其實我們當年不光是不知道“人的正確思想是從哪裏來的”,連小娃娃是從哪裏來的也不知道。不怕現在的年輕人笑話,我們當年最想做的事就是像保爾可查金那樣,找個冬妮婭幹聊一夜。檢驗一下自己是不是鋼鐵?

大學的幾乎每個夜晚,都是男男女女坐在圖書館,讀天書。“天降大任於斯人”,我們是幸運兒,我們是天之驕子,我們得接住天上掉下來的大任。那真是幾年入魔如幻的日子。耄大忽悠的成功,就是讓人不知道人生。

我現在都是頤養天年的老頭了,想起望江公園,想起薛濤;想起拉格朗日,想起麥克斯韋心裏頭仍然怦怦動,有什麽用?人生神鬼莫測,跟股市一樣。但總有些人津津樂道當作學問。

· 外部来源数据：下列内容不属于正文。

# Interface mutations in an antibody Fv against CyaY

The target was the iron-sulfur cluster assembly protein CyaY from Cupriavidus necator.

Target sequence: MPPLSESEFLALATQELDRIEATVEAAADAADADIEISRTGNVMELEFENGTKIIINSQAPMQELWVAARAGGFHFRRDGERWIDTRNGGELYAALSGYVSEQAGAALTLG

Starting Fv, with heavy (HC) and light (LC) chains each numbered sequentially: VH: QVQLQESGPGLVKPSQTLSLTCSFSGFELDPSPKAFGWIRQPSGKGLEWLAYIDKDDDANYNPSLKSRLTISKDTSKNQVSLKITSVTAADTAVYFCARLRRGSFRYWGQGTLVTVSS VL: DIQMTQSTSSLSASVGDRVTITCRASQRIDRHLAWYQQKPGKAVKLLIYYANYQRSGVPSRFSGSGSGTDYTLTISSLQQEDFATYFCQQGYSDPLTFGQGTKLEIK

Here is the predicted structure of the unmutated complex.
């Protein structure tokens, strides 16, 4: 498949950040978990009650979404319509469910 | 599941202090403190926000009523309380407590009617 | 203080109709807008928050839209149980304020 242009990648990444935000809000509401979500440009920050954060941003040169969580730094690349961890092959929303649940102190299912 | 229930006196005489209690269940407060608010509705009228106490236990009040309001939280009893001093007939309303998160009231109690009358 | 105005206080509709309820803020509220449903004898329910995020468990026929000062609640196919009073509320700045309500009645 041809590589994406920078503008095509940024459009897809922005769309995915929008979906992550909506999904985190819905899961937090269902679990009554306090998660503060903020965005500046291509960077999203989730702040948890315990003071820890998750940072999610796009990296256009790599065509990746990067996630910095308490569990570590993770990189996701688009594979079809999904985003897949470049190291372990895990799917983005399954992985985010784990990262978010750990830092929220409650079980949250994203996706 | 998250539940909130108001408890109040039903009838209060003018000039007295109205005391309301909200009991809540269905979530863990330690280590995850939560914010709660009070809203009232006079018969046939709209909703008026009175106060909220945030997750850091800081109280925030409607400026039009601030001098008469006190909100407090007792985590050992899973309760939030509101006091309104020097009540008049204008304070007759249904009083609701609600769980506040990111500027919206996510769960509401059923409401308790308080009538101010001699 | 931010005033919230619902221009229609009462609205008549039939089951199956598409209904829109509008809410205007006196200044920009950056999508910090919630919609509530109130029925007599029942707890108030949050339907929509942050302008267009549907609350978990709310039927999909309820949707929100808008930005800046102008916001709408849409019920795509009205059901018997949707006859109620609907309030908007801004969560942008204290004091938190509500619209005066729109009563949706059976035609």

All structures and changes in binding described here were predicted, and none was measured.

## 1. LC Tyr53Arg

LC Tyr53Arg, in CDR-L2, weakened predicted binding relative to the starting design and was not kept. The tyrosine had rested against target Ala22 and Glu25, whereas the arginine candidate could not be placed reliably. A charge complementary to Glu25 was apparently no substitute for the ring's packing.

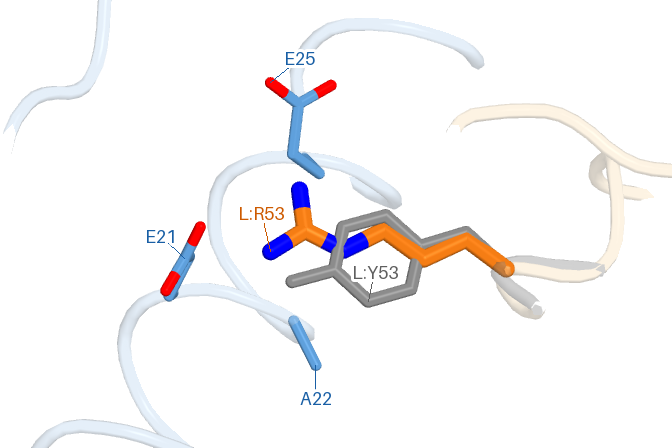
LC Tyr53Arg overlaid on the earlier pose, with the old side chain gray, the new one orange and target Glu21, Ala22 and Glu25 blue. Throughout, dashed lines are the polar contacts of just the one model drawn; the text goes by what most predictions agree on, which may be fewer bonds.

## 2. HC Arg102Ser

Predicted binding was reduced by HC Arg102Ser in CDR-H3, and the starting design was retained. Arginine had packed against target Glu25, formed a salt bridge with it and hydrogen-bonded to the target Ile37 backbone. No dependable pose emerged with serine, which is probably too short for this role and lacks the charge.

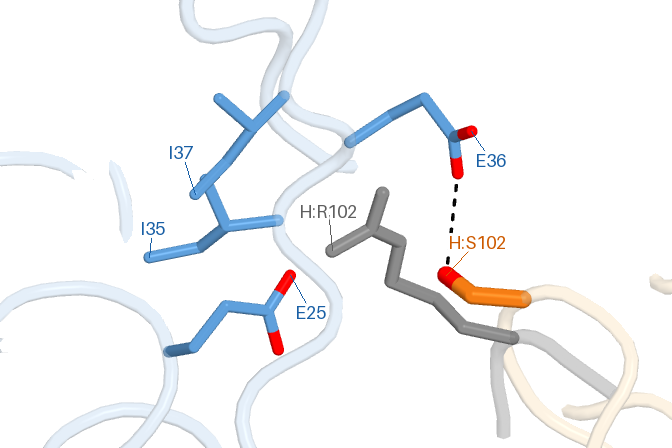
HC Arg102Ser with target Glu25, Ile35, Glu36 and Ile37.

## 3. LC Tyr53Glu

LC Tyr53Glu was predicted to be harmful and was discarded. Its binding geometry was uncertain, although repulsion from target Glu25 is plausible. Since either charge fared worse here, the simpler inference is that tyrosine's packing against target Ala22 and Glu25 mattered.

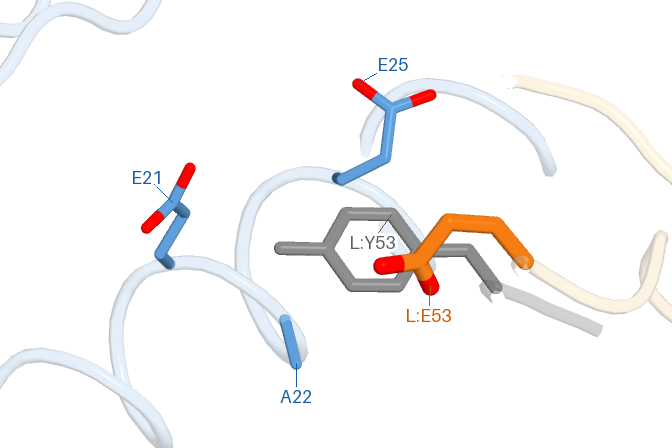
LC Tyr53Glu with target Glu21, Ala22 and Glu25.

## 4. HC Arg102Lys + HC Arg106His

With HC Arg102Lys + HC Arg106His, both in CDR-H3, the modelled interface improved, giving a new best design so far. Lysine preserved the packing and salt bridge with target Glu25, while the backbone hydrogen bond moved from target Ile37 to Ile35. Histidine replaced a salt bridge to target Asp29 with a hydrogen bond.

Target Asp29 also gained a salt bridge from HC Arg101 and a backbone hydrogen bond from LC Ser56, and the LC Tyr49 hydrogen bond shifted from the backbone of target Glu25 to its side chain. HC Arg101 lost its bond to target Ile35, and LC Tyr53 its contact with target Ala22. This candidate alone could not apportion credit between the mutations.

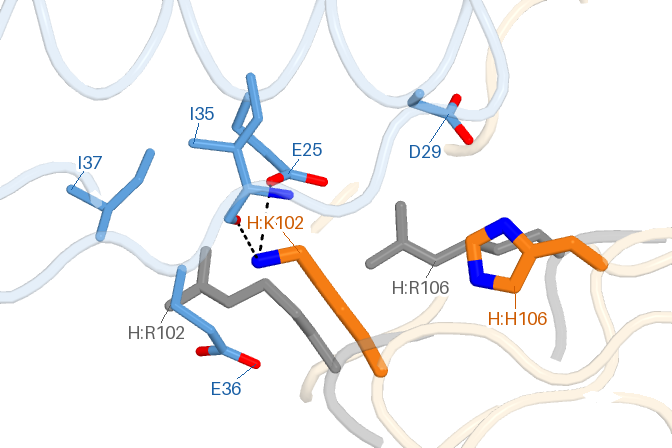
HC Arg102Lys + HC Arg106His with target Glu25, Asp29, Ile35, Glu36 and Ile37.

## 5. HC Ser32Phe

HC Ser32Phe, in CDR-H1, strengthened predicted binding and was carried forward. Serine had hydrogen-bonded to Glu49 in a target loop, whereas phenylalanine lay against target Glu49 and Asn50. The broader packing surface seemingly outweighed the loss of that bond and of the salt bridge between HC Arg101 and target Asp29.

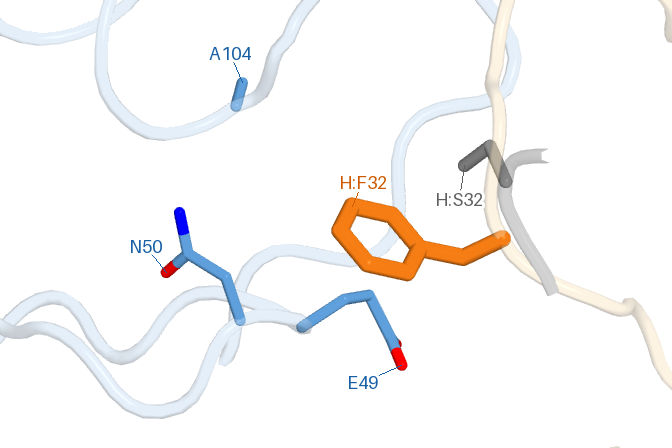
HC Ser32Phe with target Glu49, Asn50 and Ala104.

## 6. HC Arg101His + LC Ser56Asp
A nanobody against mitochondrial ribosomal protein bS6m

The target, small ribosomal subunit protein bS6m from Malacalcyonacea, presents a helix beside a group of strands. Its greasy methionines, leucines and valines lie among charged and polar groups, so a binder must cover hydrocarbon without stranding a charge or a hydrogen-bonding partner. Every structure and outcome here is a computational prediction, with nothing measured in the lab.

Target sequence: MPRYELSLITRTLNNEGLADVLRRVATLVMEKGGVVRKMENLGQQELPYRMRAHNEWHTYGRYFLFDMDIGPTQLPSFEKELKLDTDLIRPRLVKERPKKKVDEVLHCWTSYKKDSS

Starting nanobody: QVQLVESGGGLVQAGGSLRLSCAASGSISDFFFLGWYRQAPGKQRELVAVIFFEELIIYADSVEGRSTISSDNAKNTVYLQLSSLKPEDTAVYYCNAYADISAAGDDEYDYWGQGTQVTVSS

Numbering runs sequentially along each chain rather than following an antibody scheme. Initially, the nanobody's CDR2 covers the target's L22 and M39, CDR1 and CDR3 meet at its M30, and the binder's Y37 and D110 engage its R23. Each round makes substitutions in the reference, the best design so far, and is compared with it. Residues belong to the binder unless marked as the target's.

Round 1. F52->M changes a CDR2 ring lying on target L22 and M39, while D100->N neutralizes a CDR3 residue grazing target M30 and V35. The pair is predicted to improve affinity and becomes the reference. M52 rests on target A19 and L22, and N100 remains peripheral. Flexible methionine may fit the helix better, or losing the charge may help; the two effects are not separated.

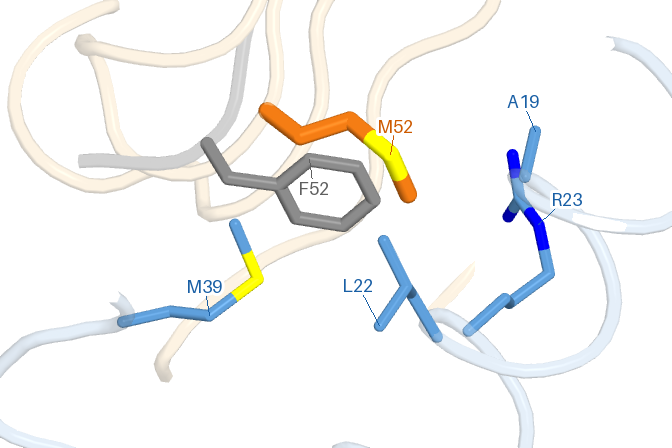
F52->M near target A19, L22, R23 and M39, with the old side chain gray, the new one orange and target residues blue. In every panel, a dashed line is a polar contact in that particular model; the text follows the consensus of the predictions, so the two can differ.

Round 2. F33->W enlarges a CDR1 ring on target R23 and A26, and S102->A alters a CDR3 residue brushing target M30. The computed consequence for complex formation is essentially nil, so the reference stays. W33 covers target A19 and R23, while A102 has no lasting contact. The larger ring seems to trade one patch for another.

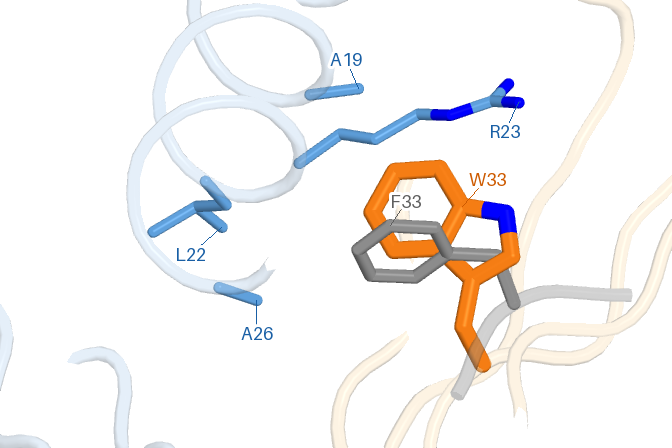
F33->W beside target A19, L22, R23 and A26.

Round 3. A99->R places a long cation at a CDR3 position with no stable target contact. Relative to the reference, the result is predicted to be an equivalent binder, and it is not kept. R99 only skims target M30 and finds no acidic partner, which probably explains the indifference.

杜甫草堂好去處。裏邊很多草,當然也有樹。“新鬆恨不高千尺”裏邊整個就是綠色的天堂。綠色,代表生命,其實杜甫住在草堂的時候,已經是個老頭。我對杜甫印象最深的事是郭沫若《李白與杜甫》書裏的章節“杜甫的地主生活”。

杜甫一生困苦,認真作詩,給中國人留下無數神詩妙句。比如“讀書破萬卷,下筆如有神”,比如“語不驚人死不休”,比如《亮劍》裏頭國軍旅長楚雲飛吟誦的“飛揚跋扈為誰雄?”,聽得共軍團長李雲龍一愣一愣。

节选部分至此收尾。